I feel as if I should write something brief to mark the death (at a pretty respectable 96) of Richard Adams, if only to exonerate my own blog from suspicion. While I have read a few of his books, none of them were within the lifespan of this blog, and so the Curse of Electric Halibut cannot be blamed. As you'll see I have referred tangentially to a couple of his books within some old posts, though.

Obviously he's mainly famous for Watership Down, and rightly so as it's a classic. As with all books nominally classified as children/young adult literature there's probably an optimal age to read it, maybe early teens. I think I was probably about fifteen when I picked up the old Puffin edition (pictured on the right) that my parents had had lying around on a shelf for years, but I can't really remember. Many people's recollections will have been coloured by the 1978 film, and if I'm honest I couldn't swear with complete confidence which order I encountered them in, i.e. I might quite possibly have seen the film first. The loathsome Art Garfunkel song aside it's actually pretty good and a very faithful adaptation of the book.

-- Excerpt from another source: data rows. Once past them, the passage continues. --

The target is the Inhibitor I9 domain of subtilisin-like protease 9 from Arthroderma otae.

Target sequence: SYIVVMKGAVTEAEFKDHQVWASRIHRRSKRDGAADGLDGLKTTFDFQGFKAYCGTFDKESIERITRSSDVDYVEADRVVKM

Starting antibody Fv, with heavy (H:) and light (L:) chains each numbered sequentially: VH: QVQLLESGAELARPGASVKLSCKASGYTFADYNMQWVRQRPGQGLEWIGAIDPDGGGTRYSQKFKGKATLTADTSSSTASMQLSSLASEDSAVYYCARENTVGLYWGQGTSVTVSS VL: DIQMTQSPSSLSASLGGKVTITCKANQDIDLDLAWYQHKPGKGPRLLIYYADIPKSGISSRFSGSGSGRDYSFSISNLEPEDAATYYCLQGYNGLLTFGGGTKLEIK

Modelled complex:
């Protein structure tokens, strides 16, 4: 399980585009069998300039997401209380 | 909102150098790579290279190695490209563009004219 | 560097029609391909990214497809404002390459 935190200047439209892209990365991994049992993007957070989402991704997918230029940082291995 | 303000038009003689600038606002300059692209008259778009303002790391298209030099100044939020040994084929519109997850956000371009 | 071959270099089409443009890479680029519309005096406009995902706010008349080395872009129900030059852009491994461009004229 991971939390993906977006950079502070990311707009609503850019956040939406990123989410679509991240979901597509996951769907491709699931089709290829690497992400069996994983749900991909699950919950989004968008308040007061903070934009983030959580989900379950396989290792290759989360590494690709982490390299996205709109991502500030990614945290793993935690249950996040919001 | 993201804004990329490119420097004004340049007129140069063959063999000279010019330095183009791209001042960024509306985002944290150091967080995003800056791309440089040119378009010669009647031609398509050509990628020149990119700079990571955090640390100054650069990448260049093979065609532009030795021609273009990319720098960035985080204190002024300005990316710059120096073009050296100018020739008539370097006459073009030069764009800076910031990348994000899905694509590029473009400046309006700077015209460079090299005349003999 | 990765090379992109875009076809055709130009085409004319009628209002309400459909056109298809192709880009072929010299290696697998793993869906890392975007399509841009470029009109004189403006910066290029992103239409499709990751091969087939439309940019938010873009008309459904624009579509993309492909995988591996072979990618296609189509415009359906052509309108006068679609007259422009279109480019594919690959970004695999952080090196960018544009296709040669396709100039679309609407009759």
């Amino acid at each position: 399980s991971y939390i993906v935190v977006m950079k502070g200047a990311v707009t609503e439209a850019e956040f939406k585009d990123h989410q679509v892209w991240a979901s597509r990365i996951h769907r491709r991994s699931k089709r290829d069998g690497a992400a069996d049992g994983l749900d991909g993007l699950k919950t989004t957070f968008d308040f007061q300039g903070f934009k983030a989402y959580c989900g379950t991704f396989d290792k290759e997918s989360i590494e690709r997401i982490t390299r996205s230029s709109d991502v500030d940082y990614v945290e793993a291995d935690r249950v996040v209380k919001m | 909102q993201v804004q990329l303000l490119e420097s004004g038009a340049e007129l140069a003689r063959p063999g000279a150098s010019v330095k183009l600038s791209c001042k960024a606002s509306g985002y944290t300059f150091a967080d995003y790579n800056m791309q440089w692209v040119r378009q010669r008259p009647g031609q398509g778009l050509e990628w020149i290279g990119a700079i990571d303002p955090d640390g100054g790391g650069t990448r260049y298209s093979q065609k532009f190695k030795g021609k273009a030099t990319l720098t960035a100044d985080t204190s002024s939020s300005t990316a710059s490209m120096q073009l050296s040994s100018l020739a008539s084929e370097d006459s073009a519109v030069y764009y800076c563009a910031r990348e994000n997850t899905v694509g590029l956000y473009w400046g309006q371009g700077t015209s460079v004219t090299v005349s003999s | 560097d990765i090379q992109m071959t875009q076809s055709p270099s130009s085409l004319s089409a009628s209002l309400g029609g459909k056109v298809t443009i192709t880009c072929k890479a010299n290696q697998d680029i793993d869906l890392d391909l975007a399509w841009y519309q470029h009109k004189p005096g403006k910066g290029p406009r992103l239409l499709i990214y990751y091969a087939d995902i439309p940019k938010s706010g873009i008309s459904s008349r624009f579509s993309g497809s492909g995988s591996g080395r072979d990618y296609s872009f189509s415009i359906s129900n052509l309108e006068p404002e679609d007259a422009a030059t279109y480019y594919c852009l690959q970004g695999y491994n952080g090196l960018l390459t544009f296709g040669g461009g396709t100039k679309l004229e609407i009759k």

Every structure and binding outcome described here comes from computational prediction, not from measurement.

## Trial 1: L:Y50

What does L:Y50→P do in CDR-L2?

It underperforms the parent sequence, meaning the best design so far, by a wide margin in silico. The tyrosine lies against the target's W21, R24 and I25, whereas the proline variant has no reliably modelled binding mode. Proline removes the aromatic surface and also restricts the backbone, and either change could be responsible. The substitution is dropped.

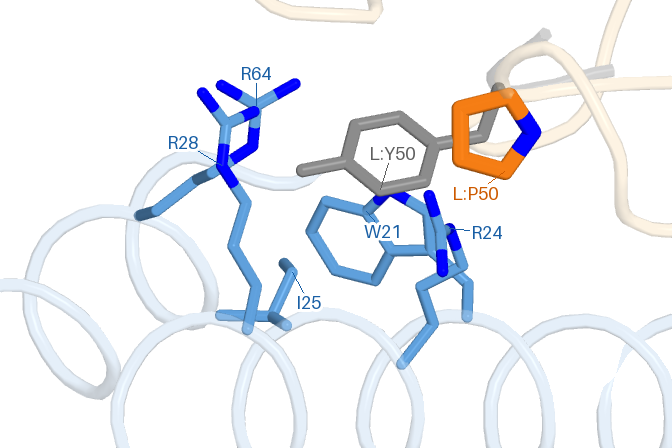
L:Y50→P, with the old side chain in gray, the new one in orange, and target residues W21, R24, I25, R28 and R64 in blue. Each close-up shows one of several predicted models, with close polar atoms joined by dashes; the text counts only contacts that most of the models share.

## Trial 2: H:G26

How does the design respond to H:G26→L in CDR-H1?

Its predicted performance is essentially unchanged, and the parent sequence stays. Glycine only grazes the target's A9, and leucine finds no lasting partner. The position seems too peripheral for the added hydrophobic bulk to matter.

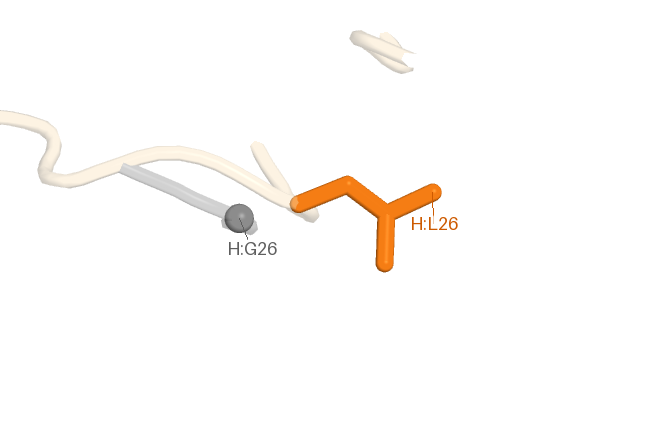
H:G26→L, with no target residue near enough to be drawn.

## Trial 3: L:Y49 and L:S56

My other reason for writing this post, though, is to steer you away from Watership Down and onto some other stuff. Looking at his slim list of novels I actually find I've read all of them apart from the last one, Traveller. All of the ones I've read are well worth a look:
  • Shardik is a dense and complex fable set in an imagined world (map reproduced here) which would have been intensely reader-repellent to probably 90% of the people who read it thinking it was going to be Watership Down with bears. Adams apparently considered it the best thing he ever wrote, and he may have been right.
  • The Plague Dogs is probably a bit more in the young adult-friendly vein than Shardik, and it's very good, and was also filmed. I haven't seen this one, but unusually they changed the book's happy ending for a more downbeat one; usually it's the other way round. This is really the only one of Adams' other novels that reads like an attempt to write something similar to Watership Down; it's certainly the only other one to feature anthropomorphic animals (the bear in Shardik is less central to the story than the cover art and blurb suggest and is utterly wild and unpredictable), and it's really the only other one that'd be suitable for, or comprehensible to, children and young adults. 
  • The Girl In A Swing is a complete departure from any of the other books: definite adult theme, no animals of any kind. It's a sort of queasily erotic mystery story with possible supernatural undertones. I had no idea until five minutes ago that this one was also filmed, in 1988.
  • Maia is a sort-of prequel to Shardik; like Shardik it's really a book for adults, not least because there is quite a lot of sexy sexy times in it (cover art featured here). For a book of over a thousand pages it's a hoot to read and I've done so at least twice. No necessity, in my opinion, to have read the much more gnarly and complex Shardik first unless you want to; this one is much more of a rollicking adventure story. It also features the only fully-realised and convincing female characters in the Adams oeuvre; the females in Watership Down, for instance, being an afterthought and only brought into the new warren be impregnated by Hazel and his chums.